Chippewa Co. first to pay bounty for coyotes in Minnesota since 1965
MONTEVIDEO -- Chippewa County will be the first to pay a bounty for coyotes in Minnesota since the state ended its program in 1965. The Chippewa County Board of Commissioners approved a resolution Tuesday to implement a coyote bounty effective De...
MONTEVIDEO -- Chippewa County will be the first to pay a bounty for coyotes in Minnesota since the state ended its program in 1965.
The Chippewa County Board of Commissioners approved a resolution Tuesday to implement a coyote bounty effective Dec. 1. The county will pay $10 per coyote brought to the Sheriff's Office from Dec. 1 through April 1 each year.
Chippewa County had been the first to push for the legislation enacted in the last session that enables counties to administer their own bounty programs for coyotes. Two previous attempts to obtain the legislation had failed.
A coyote brought to the Sheriff's Office in Montevideo will have a hole punched in its ear to indicate that it had been presented for the bounty. Only coyotes trapped or shot in the county may be presented for the bounty. Those accepting the bounty will be required to indicate the section and township where each animal was taken.
The bounty recipient will retain the animal and is free to sell its pelt, which is currently worth about $15, according to the commissioners.
The county set no limit on how many animals can be brought in or the number of bounties the county will pay.
Although the first to act, the commissioners at their meeting Tuesday said they expect neighboring counties to adopt the same bounty program and reduce the likelihood of coyotes being brought in for bounties when harvested elsewhere. Commissioners from the counties of Big Stone, Chippewa, Lac qui Parle, Kandiyohi, Swift and Yellow Medicine had met on Oct. 28 in Olivia and voiced support for implementing coyote bounties.
The Chippewa County commissioners said they have been hearing complaints from a variety of livestock producers -- both those raising cattle and sheep -- about growing predation by coyotes on young animals.

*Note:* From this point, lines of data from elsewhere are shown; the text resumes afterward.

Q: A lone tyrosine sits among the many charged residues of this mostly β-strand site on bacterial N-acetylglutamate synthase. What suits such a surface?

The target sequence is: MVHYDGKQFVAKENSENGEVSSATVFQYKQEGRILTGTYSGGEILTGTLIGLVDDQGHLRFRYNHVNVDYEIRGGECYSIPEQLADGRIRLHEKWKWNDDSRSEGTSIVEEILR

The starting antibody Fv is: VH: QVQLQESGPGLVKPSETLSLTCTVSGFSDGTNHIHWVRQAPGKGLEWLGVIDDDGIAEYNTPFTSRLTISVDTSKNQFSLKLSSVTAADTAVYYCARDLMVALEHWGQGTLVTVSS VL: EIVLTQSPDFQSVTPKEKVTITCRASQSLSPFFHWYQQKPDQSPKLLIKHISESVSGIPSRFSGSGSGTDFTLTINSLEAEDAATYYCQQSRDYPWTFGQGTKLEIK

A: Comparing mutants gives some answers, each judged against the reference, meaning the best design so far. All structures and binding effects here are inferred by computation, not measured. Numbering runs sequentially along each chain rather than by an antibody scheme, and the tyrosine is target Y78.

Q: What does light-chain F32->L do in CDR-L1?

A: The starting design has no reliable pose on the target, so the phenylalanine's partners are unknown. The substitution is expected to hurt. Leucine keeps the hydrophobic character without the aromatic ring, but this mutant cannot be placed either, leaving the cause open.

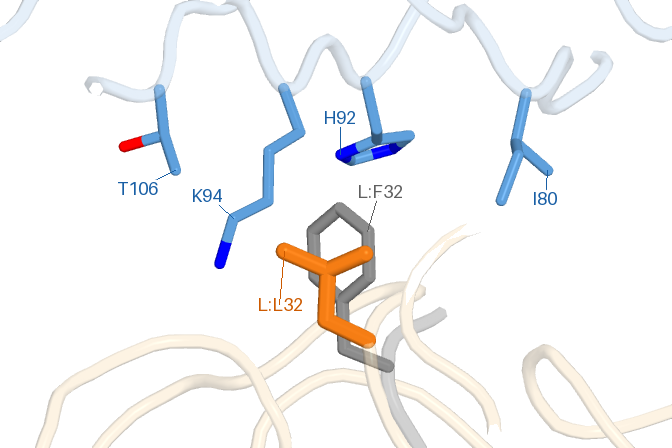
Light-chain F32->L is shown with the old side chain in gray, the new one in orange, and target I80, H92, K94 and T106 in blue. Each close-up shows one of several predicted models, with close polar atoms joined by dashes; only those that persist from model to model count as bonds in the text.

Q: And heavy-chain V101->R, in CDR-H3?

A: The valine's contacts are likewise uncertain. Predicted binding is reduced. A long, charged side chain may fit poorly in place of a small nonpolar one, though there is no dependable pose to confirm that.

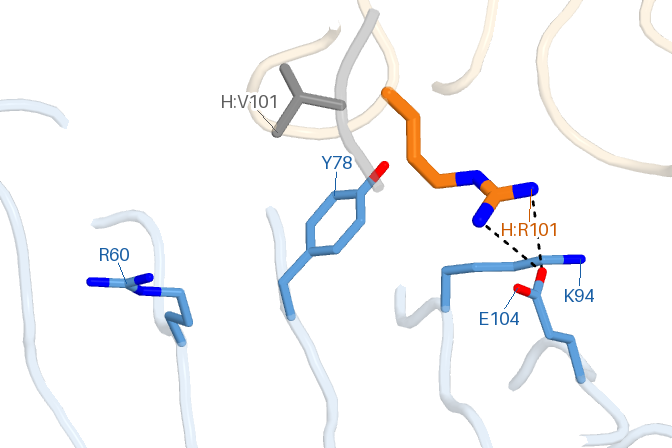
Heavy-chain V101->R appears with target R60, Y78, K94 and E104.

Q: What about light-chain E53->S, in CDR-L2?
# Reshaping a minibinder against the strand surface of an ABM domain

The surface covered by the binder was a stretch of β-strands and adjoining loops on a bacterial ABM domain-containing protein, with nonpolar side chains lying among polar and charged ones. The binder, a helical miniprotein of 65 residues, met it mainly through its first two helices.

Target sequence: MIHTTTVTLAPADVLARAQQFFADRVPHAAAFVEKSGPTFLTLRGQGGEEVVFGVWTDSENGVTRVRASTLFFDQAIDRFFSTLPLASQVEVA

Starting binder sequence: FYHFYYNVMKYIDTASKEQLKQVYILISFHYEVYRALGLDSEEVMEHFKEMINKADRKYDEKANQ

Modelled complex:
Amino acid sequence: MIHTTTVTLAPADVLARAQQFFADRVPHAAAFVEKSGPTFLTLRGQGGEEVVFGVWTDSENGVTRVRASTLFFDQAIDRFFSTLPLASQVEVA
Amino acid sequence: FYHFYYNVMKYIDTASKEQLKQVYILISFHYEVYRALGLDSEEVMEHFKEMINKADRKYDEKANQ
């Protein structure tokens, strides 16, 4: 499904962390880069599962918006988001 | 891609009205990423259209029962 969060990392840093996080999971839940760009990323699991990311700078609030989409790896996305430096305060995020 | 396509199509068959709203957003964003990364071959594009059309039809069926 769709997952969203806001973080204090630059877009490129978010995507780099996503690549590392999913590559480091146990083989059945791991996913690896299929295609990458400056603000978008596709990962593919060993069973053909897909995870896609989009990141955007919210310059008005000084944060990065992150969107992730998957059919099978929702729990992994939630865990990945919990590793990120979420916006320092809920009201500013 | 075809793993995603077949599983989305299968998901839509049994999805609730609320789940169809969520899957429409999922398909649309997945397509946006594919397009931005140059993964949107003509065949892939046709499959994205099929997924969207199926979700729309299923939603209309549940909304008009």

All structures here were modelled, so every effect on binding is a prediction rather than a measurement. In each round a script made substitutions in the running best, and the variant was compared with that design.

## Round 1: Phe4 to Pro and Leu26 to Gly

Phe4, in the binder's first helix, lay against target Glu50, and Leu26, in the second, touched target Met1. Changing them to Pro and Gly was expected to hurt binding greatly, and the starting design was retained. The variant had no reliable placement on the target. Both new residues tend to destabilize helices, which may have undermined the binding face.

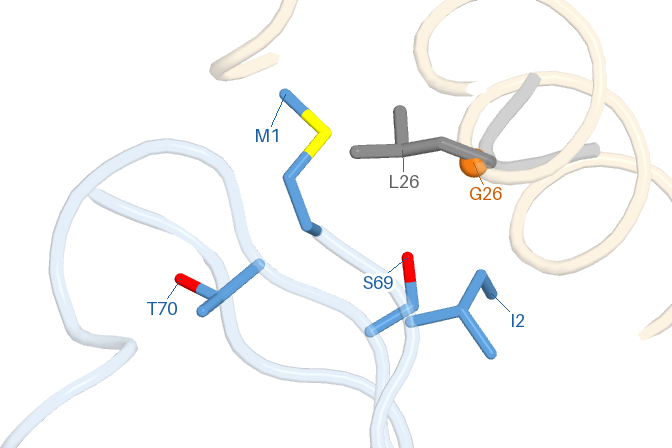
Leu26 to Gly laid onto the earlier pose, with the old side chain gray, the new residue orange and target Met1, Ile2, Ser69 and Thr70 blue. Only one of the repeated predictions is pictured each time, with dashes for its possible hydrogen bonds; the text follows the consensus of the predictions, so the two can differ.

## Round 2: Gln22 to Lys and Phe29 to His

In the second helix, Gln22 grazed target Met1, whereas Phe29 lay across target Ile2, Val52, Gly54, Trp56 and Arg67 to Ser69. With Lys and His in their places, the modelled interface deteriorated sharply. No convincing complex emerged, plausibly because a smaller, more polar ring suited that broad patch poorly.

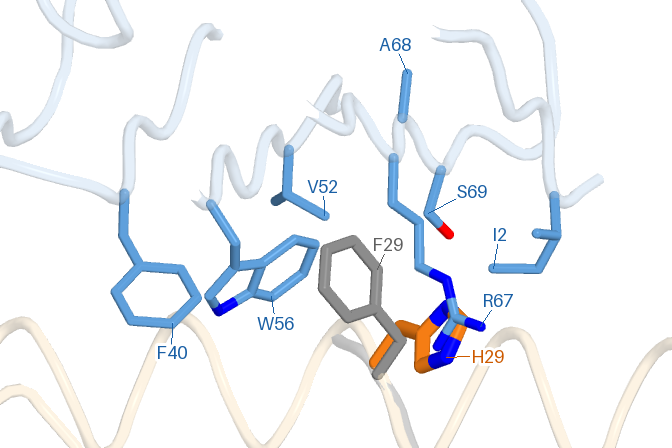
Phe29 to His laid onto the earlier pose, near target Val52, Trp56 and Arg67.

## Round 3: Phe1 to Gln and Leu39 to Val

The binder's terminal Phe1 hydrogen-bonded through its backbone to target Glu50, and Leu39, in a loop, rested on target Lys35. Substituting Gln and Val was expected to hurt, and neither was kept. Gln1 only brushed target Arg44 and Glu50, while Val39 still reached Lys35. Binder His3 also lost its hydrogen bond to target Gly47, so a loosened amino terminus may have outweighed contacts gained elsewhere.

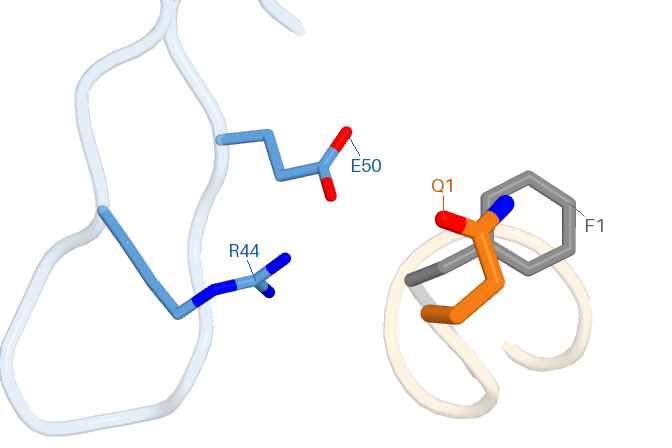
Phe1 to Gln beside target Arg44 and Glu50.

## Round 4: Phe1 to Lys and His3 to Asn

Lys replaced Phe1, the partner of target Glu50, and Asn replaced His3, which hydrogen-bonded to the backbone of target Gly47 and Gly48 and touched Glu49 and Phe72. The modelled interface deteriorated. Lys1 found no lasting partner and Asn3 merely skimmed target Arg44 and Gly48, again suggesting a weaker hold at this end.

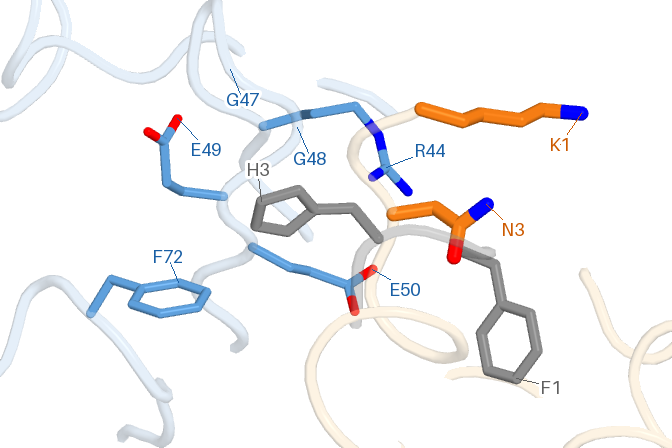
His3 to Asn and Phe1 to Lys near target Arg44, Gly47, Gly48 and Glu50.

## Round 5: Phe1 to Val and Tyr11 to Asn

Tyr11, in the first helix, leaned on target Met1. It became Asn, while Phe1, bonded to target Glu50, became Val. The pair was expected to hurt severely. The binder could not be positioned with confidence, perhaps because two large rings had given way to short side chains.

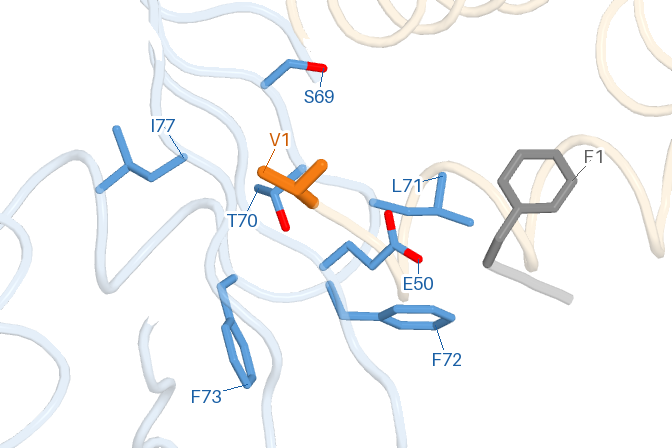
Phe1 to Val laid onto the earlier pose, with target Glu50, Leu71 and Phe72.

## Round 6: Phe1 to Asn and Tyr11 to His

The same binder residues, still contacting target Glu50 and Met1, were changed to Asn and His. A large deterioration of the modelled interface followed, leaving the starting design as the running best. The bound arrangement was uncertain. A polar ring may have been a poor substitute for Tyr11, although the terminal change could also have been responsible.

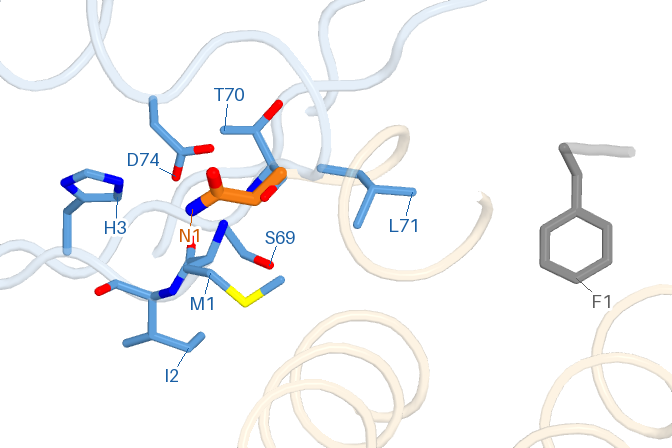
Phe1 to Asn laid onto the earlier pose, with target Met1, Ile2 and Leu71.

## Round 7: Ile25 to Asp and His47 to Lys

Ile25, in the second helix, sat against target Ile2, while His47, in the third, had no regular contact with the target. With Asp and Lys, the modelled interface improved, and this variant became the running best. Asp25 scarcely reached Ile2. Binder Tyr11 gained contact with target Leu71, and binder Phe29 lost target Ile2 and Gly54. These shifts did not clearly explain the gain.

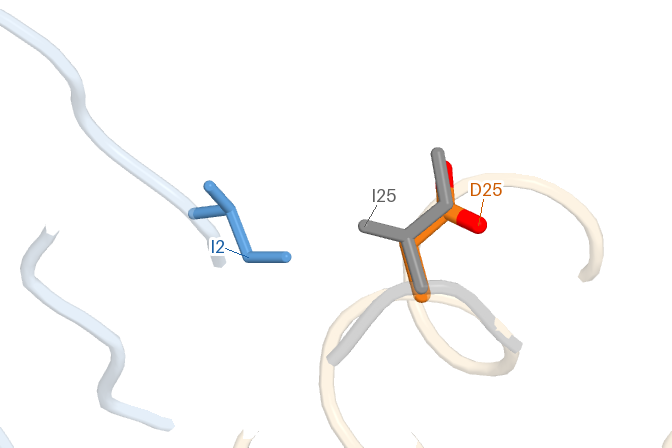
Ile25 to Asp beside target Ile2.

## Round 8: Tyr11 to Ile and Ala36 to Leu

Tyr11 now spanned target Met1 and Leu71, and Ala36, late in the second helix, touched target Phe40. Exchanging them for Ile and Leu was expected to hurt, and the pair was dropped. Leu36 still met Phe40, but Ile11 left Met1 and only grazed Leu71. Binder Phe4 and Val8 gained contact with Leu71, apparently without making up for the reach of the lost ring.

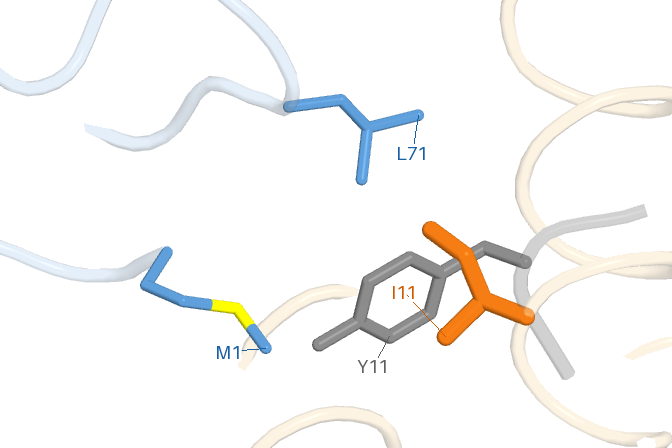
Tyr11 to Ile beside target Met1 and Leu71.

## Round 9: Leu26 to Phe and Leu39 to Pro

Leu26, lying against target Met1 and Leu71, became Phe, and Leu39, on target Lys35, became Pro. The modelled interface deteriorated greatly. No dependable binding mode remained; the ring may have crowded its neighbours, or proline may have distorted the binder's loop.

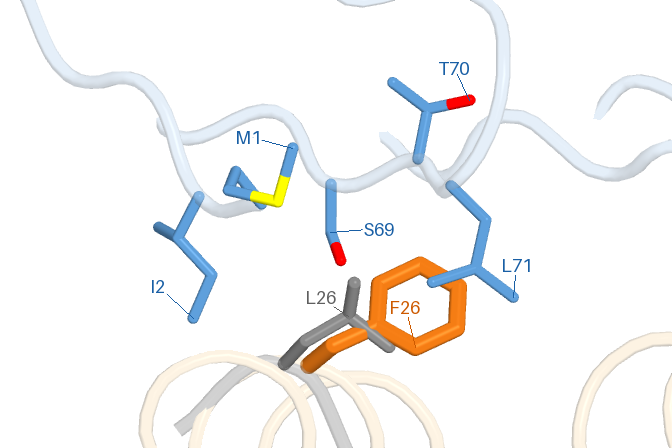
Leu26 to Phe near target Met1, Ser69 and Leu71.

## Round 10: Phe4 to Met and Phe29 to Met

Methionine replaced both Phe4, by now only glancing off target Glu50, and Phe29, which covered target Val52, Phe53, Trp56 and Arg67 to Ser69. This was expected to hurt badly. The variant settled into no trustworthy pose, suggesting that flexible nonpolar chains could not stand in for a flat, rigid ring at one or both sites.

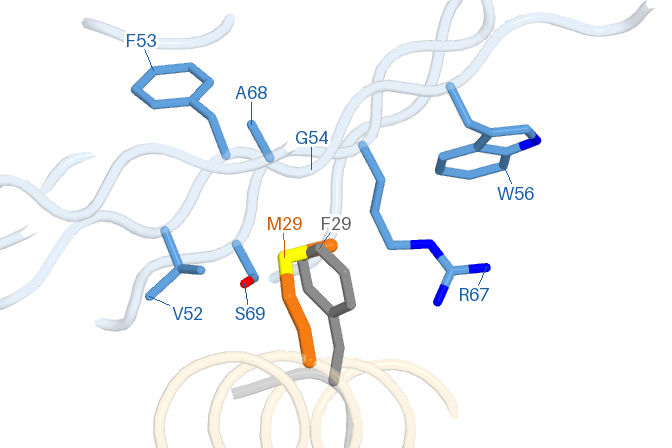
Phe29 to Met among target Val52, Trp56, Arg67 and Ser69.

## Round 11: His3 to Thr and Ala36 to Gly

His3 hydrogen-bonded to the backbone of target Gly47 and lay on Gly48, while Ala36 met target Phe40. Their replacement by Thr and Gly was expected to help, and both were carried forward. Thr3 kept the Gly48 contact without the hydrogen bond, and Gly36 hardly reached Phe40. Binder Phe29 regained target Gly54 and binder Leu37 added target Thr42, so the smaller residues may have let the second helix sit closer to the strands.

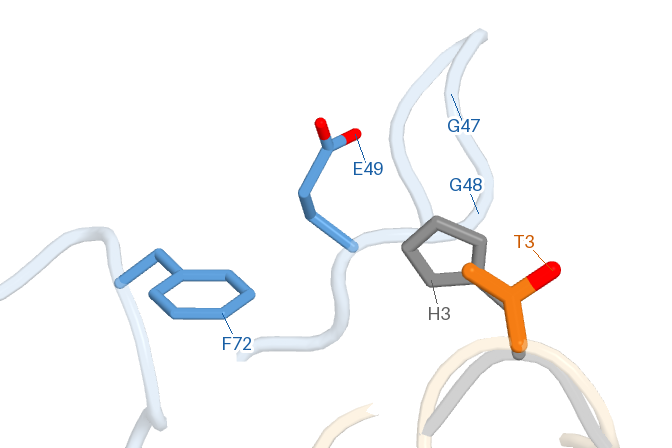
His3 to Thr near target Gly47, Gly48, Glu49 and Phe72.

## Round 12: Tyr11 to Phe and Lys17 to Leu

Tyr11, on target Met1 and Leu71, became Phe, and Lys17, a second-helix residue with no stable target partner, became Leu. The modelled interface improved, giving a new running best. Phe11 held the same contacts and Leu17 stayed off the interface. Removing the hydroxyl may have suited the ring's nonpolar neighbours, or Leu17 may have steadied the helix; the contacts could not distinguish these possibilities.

They said they've also heard many complaints by landowners and hunters who believe coyotes are preying on fawns and reducing the size of the deer herd.
The commissioners said it appears that coyote numbers are continuing to grow. Coyotes are currently unprotected in the state, and any one may harvest a coyote at any time of the year. Livestock producers are able to shoot or trap coyotes they believe are preying on their animals.
The commissioners said there are a limited number of people who trap or hunt coyotes in the area for the sport or commercial opportunity. They said Tuesday that they hope a coyote bounty will provide an incentive to encourage more people to harvest coyotes and reduce their numbers.
A coyote bounty has been opposed by many in the wildlife community as generally ineffective. Bill Berg, a retired state Department of Natural Resources wildlife biologist, has often been quoted on the issue as stating that years of record keeping showed that coyote harvest numbers remained consistent when a bounty was offered, suggesting that the practice had no impact on the overall numbers of the animals.